### [Stored data]
****************************************

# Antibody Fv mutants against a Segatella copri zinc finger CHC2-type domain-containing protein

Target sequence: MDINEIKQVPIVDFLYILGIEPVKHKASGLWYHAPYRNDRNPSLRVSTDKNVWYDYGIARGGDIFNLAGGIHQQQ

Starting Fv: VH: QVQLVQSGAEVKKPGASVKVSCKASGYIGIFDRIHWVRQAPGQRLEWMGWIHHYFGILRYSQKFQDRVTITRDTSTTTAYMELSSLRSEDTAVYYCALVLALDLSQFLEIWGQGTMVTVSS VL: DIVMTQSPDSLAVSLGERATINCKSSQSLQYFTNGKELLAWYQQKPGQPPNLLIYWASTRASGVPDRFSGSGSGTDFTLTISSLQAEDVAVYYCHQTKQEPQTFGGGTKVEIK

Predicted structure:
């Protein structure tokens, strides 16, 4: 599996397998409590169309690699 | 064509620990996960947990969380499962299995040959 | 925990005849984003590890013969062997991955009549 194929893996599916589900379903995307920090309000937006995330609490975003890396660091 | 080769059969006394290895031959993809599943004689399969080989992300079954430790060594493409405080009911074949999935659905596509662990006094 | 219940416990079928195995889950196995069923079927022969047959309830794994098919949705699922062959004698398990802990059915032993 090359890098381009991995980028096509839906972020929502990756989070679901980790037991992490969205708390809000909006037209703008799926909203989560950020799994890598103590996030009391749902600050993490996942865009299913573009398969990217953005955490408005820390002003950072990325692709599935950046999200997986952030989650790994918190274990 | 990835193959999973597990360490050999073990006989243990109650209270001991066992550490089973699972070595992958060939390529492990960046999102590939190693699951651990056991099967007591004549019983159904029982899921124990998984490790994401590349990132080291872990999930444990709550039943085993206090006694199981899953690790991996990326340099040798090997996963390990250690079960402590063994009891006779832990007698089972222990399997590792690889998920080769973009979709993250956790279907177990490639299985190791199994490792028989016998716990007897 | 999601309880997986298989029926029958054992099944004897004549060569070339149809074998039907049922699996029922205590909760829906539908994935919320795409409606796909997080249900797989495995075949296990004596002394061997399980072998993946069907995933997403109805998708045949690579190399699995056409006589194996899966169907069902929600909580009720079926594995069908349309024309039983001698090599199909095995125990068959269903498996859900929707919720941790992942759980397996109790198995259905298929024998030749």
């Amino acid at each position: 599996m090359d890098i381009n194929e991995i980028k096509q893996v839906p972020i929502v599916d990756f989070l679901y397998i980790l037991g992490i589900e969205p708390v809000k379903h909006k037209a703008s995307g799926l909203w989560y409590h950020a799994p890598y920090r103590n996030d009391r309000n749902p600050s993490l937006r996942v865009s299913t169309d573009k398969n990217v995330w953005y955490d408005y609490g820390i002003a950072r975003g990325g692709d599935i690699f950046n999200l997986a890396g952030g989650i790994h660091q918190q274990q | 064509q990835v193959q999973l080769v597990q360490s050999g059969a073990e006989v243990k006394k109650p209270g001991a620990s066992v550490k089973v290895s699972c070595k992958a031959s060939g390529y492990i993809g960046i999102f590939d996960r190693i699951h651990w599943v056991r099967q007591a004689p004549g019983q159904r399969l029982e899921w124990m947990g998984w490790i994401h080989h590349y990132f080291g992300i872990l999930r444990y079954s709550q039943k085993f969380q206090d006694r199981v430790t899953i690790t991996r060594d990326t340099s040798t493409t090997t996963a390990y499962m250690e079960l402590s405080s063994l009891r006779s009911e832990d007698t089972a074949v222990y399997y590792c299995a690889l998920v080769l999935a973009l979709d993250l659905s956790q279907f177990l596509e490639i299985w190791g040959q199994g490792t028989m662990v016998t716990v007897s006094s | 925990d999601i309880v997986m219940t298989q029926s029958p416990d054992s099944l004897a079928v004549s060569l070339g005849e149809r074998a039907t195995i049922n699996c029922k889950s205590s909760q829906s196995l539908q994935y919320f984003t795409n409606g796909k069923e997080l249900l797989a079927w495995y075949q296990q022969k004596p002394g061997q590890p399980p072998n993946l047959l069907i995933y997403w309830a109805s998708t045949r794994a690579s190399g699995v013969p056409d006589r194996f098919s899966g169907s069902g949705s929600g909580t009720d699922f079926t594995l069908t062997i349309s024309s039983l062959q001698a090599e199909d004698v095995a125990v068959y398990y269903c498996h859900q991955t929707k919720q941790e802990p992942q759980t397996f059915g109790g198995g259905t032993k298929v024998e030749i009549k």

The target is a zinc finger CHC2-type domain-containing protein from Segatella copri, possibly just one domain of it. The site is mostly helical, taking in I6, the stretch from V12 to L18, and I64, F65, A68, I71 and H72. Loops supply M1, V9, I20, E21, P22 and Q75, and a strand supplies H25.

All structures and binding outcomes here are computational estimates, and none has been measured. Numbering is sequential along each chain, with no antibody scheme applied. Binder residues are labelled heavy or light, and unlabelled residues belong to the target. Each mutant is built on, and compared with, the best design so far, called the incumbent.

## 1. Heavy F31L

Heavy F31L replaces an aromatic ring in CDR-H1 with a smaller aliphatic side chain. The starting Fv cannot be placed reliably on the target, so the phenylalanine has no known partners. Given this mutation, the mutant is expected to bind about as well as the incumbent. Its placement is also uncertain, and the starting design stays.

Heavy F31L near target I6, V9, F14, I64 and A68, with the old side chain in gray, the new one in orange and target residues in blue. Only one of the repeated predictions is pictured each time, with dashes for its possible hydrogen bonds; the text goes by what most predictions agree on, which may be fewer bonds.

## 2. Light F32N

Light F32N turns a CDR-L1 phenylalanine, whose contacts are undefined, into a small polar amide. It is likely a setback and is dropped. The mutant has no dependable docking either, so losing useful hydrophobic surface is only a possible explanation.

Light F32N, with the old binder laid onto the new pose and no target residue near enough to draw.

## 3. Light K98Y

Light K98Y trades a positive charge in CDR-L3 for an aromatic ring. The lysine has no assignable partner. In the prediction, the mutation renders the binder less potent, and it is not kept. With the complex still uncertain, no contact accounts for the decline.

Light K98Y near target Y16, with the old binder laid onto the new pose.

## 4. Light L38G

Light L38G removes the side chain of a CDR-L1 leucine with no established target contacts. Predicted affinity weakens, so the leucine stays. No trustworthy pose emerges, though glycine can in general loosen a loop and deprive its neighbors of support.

****************************************

### [To do]
With the line containing "Light K98Y trades" as the first and the final line of the entries above as the last, write out that span exactly and nothing more.

### [Result of this exercise]
Light K98Y trades a positive charge in CDR-L3 for an aromatic ring. The lysine has no assignable partner. In the prediction, the mutation renders the binder less potent, and it is not kept. With the complex still uncertain, no contact accounts for the decline.

Light K98Y near target Y16, with the old binder laid onto the new pose.

## 4. Light L38G

Light L38G removes the side chain of a CDR-L1 leucine with no established target contacts. Predicted affinity weakens, so the leucine stays. No trustworthy pose emerges, though glycine can in general loosen a loop and deprive its neighbors of support.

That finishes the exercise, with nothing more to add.